[Excerpts from a dataset]
== == ==

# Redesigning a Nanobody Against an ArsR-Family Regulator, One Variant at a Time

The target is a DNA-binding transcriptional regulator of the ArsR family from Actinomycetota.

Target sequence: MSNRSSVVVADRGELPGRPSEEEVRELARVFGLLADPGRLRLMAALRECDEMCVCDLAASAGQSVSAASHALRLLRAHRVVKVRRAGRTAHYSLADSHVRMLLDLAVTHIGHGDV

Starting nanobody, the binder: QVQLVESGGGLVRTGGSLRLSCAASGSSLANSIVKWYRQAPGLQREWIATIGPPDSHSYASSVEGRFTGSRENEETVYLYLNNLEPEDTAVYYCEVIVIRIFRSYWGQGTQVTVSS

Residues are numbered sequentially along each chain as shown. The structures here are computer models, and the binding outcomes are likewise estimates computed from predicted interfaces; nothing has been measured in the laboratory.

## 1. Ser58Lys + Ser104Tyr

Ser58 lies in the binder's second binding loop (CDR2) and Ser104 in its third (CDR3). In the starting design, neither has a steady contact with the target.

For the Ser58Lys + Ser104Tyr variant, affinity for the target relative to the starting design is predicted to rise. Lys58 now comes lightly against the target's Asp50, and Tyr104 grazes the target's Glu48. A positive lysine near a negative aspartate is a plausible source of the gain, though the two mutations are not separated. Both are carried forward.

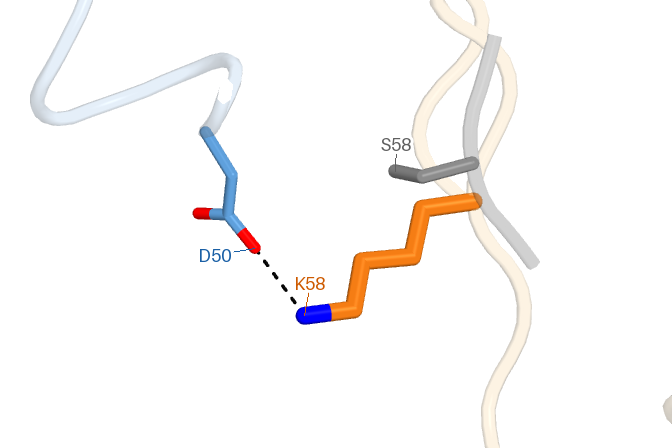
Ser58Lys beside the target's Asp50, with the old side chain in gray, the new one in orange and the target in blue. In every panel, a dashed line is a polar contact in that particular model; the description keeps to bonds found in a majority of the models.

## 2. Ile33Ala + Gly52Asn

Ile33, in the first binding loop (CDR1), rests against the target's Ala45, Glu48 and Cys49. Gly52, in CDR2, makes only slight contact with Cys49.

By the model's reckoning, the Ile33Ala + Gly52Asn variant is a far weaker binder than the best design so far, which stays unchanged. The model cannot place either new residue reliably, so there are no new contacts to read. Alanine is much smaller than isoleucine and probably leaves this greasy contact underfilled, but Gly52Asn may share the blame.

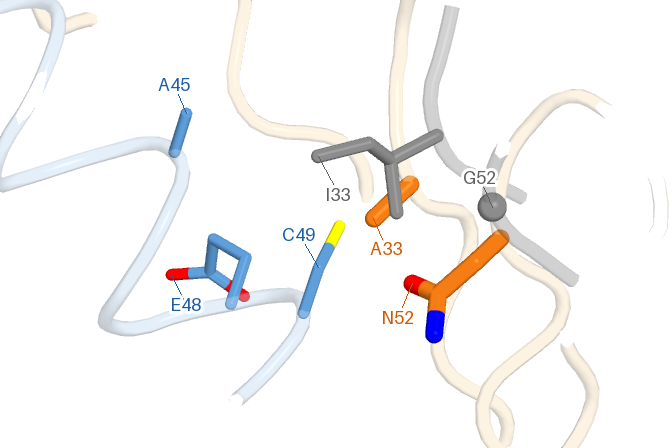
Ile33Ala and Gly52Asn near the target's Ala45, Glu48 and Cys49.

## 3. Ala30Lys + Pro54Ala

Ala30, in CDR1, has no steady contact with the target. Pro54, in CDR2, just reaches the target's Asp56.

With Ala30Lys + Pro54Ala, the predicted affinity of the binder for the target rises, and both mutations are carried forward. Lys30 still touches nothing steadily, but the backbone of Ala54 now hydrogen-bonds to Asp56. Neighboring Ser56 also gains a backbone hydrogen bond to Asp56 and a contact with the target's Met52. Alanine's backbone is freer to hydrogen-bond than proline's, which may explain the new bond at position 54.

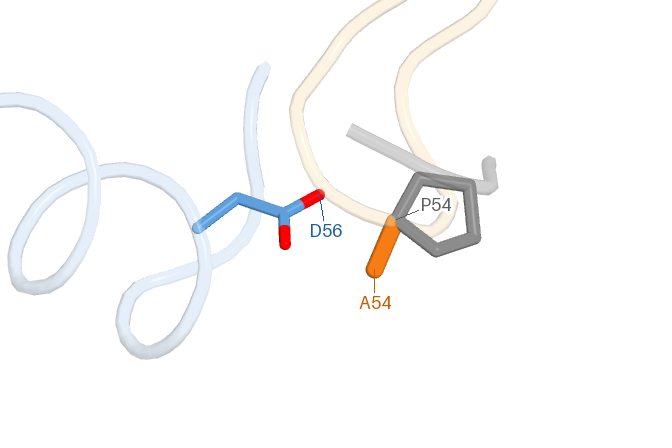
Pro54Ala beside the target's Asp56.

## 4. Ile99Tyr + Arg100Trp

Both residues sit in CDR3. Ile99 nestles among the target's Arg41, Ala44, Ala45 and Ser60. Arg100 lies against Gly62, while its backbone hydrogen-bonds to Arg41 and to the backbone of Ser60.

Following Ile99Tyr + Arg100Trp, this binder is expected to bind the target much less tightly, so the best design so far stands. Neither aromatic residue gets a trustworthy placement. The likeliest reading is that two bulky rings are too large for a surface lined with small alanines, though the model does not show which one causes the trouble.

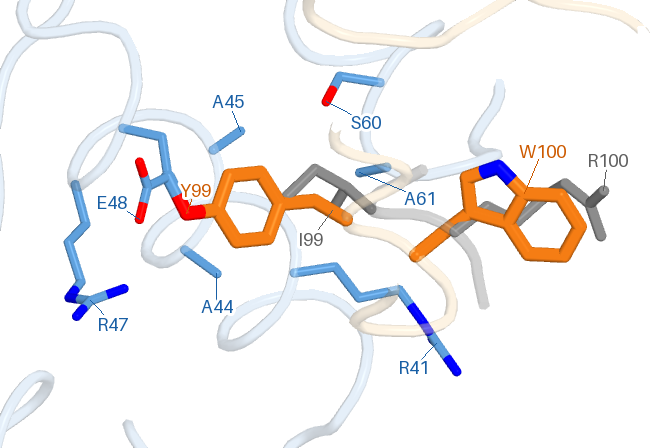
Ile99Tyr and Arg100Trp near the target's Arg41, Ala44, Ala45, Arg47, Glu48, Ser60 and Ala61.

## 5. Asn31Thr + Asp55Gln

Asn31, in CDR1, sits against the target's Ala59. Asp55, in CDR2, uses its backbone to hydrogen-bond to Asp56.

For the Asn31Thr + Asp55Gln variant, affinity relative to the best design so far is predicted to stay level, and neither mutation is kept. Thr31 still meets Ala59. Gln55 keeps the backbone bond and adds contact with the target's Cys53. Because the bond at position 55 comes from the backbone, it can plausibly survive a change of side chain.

== == ==

▸ What is required: All of the entries need to be copied exactly, minus any pictures.

▸ Solution to this task:
# Redesigning a Nanobody Against an ArsR-Family Regulator, One Variant at a Time

The target is a DNA-binding transcriptional regulator of the ArsR family from Actinomycetota.

Target sequence: MSNRSSVVVADRGELPGRPSEEEVRELARVFGLLADPGRLRLMAALRECDEMCVCDLAASAGQSVSAASHALRLLRAHRVVKVRRAGRTAHYSLADSHVRMLLDLAVTHIGHGDV

Starting nanobody, the binder: QVQLVESGGGLVRTGGSLRLSCAASGSSLANSIVKWYRQAPGLQREWIATIGPPDSHSYASSVEGRFTGSRENEETVYLYLNNLEPEDTAVYYCEVIVIRIFRSYWGQGTQVTVSS

Residues are numbered sequentially along each chain as shown. The structures here are computer models, and the binding outcomes are likewise estimates computed from predicted interfaces; nothing has been measured in the laboratory.

## 1. Ser58Lys + Ser104Tyr

Ser58 lies in the binder's second binding loop (CDR2) and Ser104 in its third (CDR3). In the starting design, neither has a steady contact with the target.

For the Ser58Lys + Ser104Tyr variant, affinity for the target relative to the starting design is predicted to rise. Lys58 now comes lightly against the target's Asp50, and Tyr104 grazes the target's Glu48. A positive lysine near a negative aspartate is a plausible source of the gain, though the two mutations are not separated. Both are carried forward.

Ser58Lys beside the target's Asp50, with the old side chain in gray, the new one in orange and the target in blue. In every panel, a dashed line is a polar contact in that particular model; the description keeps to bonds found in a majority of the models.

## 2. Ile33Ala + Gly52Asn

Ile33, in the first binding loop (CDR1), rests against the target's Ala45, Glu48 and Cys49. Gly52, in CDR2, makes only slight contact with Cys49.

By the model's reckoning, the Ile33Ala + Gly52Asn variant is a far weaker binder than the best design so far, which stays unchanged. The model cannot place either new residue reliably, so there are no new contacts to read. Alanine is much smaller than isoleucine and probably leaves this greasy contact underfilled, but Gly52Asn may share the blame.

Ile33Ala and Gly52Asn near the target's Ala45, Glu48 and Cys49.

## 3. Ala30Lys + Pro54Ala

Ala30, in CDR1, has no steady contact with the target. Pro54, in CDR2, just reaches the target's Asp56.

With Ala30Lys + Pro54Ala, the predicted affinity of the binder for the target rises, and both mutations are carried forward. Lys30 still touches nothing steadily, but the backbone of Ala54 now hydrogen-bonds to Asp56. Neighboring Ser56 also gains a backbone hydrogen bond to Asp56 and a contact with the target's Met52. Alanine's backbone is freer to hydrogen-bond than proline's, which may explain the new bond at position 54.

Pro54Ala beside the target's Asp56.

## 4. Ile99Tyr + Arg100Trp

Both residues sit in CDR3. Ile99 nestles among the target's Arg41, Ala44, Ala45 and Ser60. Arg100 lies against Gly62, while its backbone hydrogen-bonds to Arg41 and to the backbone of Ser60.

Following Ile99Tyr + Arg100Trp, this binder is expected to bind the target much less tightly, so the best design so far stands. Neither aromatic residue gets a trustworthy placement. The likeliest reading is that two bulky rings are too large for a surface lined with small alanines, though the model does not show which one causes the trouble.

Ile99Tyr and Arg100Trp near the target's Arg41, Ala44, Ala45, Arg47, Glu48, Ser60 and Ala61.

## 5. Asn31Thr + Asp55Gln

Asn31, in CDR1, sits against the target's Ala59. Asp55, in CDR2, uses its backbone to hydrogen-bond to Asp56.

For the Asn31Thr + Asp55Gln variant, affinity relative to the best design so far is predicted to stay level, and neither mutation is kept. Thr31 still meets Ala59. Gln55 keeps the backbone bond and adds contact with the target's Cys53. Because the bond at position 55 comes from the backbone, it can plausibly survive a change of side chain.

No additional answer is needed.